Anti-apartheid protest leader John Minto said the delegation was heavily weighted with those who supported the 1981 tour, apologists for South Africa's apartheid regime and opposed to New Zealand's anti-apartheid movement.

"In all conscience they should resign from the delegation," he said.

Mr Minto said he would not be attending the funeral.

Mandela, South Africa's former president and anti-apartheid hero, died on Friday after a lengthy illness.


Reverse racism really?

Te Jackle: I'm absolutely dumbfounded by your statement. Do you even understand what apartheid is? You do understand that coloured minorities were given absolutely no rights.  
Imagine having to face segregation and persecution at every stage of every day in your life - where you live, where you dine, how you travel, where you study, why ... even what you could say or talk. That is apartheid. It was vile and heinous and Caucasians have successfully done this for 500 years at the least.
What you don't understand is what this has done to the psyche of coloured folks, made to believe over generations that they are inferior to lighter skinned folks. A blow of this size takes decades, if not centuries, to overcome.
I am coloured and I have lived in NZ for 6 years never having had to face any persecution, but it just takes one thought like yours to wipe out the brilliant behaviour of hundreds of your Caucasian countrymen.


Take Murray to everything

Murray McCully should be there. A one time long haired, bearded Young Nat, The Hon M McCully was a frontline anti apartheid protester.

Typical what?

NZ now practises reverse apartheid afterall how many Caucasians do you see playing in the various ethnic sports teams that this country fields, with no white only sports teams I might add, if it is apartheid or racist to have a white only sports team then why is it not also racist or aparthied to do the same in reverse. Yes reverse apartheid is alive and well in NZ.

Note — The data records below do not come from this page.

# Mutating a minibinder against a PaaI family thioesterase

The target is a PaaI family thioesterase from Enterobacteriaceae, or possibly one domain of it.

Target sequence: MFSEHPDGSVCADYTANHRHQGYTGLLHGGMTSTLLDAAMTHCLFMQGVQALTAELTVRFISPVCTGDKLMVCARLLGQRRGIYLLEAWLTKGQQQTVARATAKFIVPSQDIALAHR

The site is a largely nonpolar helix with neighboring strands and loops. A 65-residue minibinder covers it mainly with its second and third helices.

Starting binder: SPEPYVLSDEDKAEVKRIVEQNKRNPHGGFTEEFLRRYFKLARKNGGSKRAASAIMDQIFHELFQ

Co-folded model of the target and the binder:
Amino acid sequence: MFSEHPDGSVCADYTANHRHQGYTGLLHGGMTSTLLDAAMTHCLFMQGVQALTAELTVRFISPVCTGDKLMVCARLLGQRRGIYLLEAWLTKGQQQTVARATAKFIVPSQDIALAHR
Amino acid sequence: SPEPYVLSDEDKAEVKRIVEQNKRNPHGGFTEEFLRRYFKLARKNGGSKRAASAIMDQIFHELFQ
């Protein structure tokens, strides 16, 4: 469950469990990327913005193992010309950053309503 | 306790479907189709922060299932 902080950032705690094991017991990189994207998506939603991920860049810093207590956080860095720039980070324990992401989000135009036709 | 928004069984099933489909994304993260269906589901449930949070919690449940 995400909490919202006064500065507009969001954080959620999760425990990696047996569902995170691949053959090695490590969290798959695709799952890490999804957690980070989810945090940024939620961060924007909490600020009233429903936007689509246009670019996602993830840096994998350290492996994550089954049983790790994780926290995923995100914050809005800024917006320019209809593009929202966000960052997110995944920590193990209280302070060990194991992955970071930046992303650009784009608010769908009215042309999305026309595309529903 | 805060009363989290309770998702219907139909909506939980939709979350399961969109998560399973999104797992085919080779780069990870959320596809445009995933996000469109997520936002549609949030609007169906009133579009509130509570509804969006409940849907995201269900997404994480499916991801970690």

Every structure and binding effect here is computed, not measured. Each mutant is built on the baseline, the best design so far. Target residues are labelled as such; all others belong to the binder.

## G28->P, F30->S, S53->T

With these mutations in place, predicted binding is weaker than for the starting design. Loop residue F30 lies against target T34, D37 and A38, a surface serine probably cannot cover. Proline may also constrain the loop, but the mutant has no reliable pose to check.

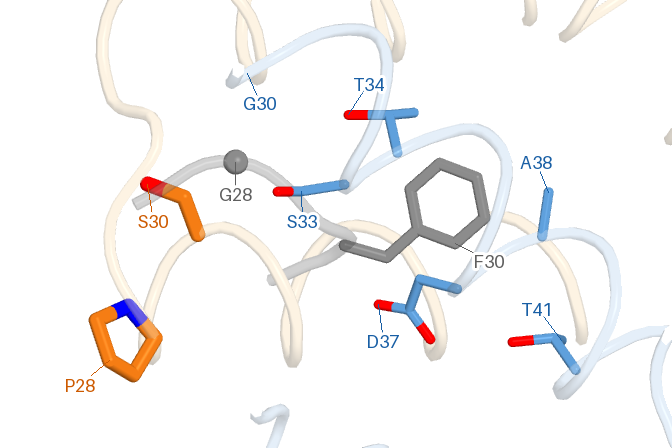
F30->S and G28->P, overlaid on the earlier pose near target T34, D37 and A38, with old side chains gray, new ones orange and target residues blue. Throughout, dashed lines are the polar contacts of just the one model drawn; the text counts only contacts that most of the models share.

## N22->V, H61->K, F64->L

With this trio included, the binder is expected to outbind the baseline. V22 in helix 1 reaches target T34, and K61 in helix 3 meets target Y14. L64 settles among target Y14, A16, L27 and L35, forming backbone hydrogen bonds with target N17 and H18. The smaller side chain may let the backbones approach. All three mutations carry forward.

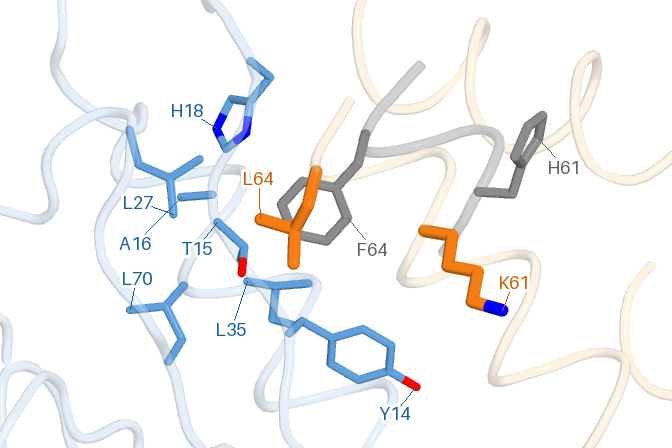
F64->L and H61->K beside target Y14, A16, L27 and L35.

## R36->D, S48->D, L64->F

The arrogance of Key is outstanding on this issue.

Of course he was pro tour and now he's changed his stance.  Mandela forgave this two facedness from all and we must.

The fact that people like Trevor Richards et al are not part of our delegation is  the part that is arrogant.  New Zealand was in fact a leader with Mandela's cause and the cause of black south africans.

To send a delegation without the apartheid activists who helped change a nation is totally against the Mandela philosophy.